PGRI sebagai Penghubung Aspirasi Guru di Indonesia
PGRI (Persatuan Guru Republik Indonesia) berperan sebagai jembatan strategis yang menghubungkan realitas di ruang kelas dengan kebijakan di tingkat nasional. Di tahun 2026, aspirasi guru tidak lagi hanya seputar kesejahteraan fisik, tetapi juga mengenai kedaulatan digital, perlindungan hukum dari kriminalisasi, dan kepastian status kepegawaian di era transisi $AI$.
Sebagai penghubung aspirasi, PGRI mentransformasi keluhan individu menjadi gerakan advokasi yang terstruktur dan bermartabat.
1. Saluran Aspirasi Berjenjang (Bottom-Up)

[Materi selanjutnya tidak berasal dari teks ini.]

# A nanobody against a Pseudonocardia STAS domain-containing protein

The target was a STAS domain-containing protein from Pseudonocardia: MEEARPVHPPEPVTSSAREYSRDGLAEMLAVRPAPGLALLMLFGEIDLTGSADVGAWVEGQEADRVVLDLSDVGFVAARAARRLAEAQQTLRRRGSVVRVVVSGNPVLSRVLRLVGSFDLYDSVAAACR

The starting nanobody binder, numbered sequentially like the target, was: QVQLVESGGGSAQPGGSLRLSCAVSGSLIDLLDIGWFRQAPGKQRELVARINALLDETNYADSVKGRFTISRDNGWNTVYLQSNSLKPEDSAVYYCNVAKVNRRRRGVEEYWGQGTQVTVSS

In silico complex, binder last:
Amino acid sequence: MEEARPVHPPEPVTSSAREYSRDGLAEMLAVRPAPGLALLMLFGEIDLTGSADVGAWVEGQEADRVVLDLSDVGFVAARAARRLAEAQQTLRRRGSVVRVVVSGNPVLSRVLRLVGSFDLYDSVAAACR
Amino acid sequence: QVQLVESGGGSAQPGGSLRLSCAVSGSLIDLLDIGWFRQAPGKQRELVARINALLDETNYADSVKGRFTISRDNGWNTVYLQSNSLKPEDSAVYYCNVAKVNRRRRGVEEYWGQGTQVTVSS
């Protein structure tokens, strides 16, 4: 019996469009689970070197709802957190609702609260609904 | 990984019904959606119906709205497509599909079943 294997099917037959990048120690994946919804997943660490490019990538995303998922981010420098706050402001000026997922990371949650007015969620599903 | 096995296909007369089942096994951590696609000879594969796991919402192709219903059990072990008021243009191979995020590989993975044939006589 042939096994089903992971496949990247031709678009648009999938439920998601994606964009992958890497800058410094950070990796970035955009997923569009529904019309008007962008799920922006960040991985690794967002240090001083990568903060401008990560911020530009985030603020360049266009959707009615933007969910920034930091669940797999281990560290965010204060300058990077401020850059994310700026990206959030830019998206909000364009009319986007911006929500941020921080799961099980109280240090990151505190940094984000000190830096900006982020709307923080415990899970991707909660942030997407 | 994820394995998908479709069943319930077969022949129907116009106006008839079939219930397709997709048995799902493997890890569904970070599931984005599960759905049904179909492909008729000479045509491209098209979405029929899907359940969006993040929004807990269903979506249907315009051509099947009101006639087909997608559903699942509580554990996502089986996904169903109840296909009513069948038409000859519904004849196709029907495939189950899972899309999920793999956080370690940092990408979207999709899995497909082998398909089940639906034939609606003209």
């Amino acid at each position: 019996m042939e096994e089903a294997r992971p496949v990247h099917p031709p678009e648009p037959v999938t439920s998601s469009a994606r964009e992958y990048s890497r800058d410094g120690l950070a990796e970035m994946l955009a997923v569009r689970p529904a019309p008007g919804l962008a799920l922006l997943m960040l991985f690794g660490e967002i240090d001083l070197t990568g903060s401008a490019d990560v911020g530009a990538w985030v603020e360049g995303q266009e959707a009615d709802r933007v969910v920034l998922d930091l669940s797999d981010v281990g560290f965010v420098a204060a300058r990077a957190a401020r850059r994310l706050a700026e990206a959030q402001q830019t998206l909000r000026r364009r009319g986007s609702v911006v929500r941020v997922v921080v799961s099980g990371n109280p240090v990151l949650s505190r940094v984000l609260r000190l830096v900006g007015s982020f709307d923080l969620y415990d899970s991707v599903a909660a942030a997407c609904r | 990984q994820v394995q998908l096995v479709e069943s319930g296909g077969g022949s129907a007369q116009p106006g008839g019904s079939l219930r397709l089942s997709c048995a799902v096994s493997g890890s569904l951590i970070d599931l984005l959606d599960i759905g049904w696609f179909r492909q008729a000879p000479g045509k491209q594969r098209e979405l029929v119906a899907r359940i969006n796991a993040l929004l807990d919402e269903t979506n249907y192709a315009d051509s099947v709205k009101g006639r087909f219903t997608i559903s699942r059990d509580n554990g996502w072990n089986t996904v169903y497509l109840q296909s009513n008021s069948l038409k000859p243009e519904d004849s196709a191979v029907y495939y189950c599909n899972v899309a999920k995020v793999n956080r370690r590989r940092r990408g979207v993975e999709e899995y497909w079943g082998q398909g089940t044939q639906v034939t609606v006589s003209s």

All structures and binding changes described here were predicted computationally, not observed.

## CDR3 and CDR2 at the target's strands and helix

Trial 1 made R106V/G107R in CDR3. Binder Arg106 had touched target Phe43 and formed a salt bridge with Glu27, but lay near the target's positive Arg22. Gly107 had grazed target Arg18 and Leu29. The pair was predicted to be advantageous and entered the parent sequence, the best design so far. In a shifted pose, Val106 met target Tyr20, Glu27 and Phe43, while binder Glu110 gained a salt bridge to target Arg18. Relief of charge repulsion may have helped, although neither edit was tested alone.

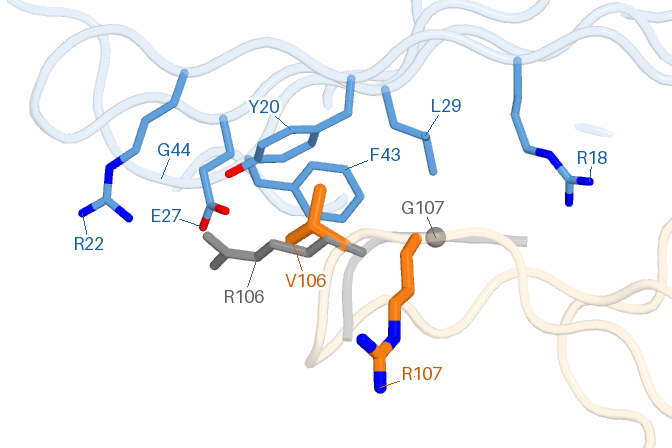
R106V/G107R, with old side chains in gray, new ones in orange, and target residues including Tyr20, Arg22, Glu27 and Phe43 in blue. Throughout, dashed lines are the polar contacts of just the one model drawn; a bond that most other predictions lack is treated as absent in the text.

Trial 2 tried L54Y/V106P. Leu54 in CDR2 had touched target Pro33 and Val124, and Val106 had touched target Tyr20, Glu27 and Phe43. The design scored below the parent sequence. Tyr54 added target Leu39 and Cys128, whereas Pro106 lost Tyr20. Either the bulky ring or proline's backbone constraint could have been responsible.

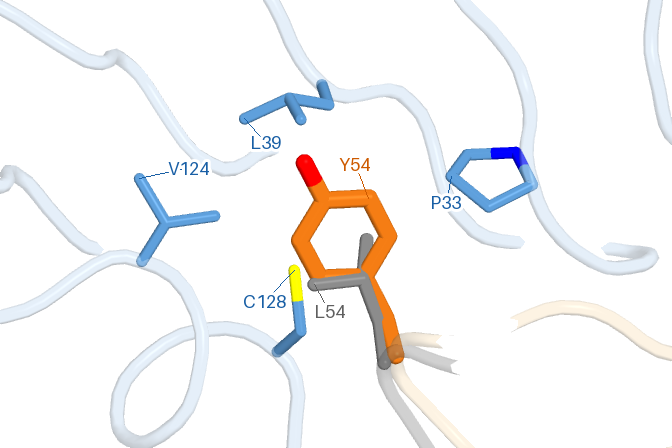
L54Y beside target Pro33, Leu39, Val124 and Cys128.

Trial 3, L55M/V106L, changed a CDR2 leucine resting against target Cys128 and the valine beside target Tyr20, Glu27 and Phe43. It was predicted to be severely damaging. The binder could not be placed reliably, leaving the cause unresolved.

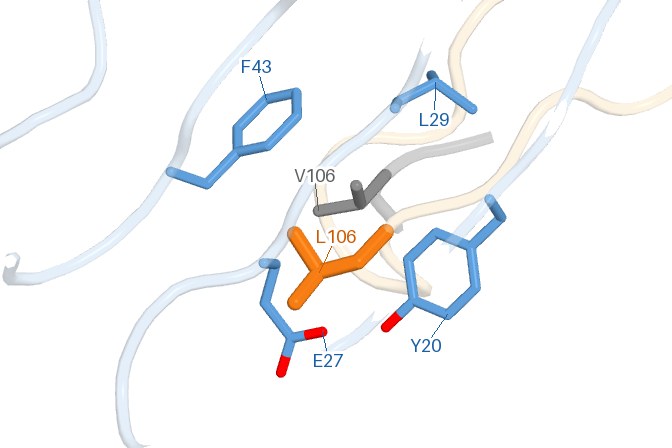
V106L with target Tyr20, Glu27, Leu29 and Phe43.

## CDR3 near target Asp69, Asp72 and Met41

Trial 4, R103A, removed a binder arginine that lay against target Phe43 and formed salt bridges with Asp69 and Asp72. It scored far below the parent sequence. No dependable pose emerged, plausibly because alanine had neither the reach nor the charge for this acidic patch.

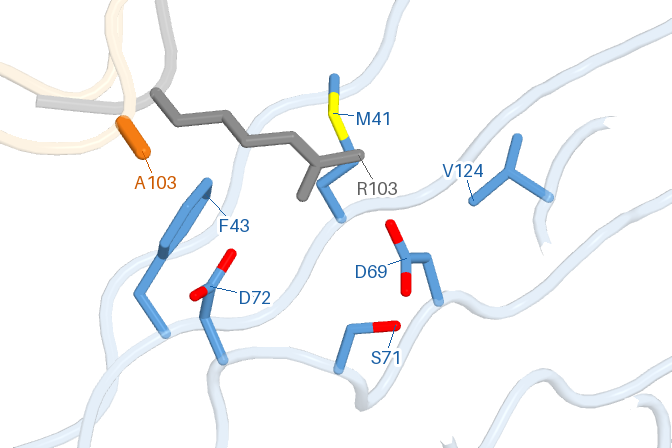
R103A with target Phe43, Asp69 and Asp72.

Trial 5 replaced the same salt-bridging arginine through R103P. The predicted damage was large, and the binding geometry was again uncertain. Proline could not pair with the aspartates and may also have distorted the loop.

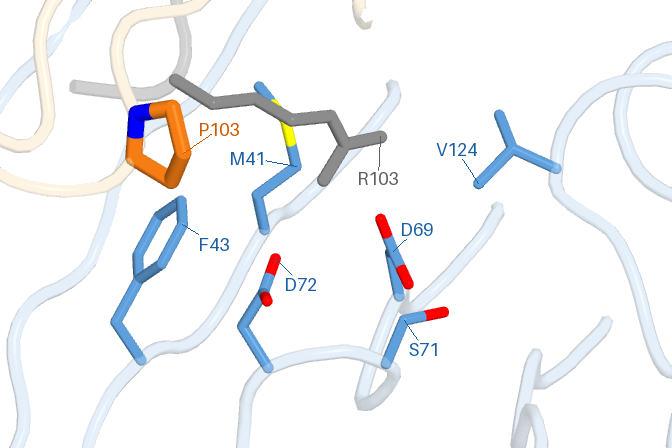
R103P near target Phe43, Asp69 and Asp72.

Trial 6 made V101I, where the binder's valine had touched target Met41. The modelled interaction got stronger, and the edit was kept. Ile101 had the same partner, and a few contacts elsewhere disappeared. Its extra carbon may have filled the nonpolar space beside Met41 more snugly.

PGRI memiliki struktur yang menjangkau hingga unit terkecil di sekolah, memastikan suara guru di pelosok terdengar hingga ke pusat kekuasaan.
-
Advokasi Kebijakan: PGRI secara rutin melakukan audiensi dengan Kemendikdasmen, Kemenpan-RB, dan DPR RI untuk menyuarakan kendala implementasi kurikulum maupun persoalan teknis platform digital (seperti PMM atau e-Kinerja).
2. Aspirasi Perlindungan Hukum (LKBH)
Salah satu aspirasi terbesar guru saat ini adalah keinginan untuk mengajar dengan tenang tanpa bayang-bayang laporan polisi.
-
LKBH (Lembaga Konsultasi dan Bantuan Hukum): PGRI menjawab aspirasi ini dengan menyediakan pembelaan hukum gratis. PGRI menjadi penghubung antara guru dan aparat penegak hukum melalui MoU dengan Polri untuk memastikan sengketa pendidikan diselesaikan melalui kode etik terlebih dahulu.
-
Perlindungan Profesi: Aspirasi akan rasa aman ini diwujudkan melalui penguatan peran DKGI (Dewan Kehormatan Guru Indonesia) sebagai lembaga penyaring masalah etik di lingkungan sekolah.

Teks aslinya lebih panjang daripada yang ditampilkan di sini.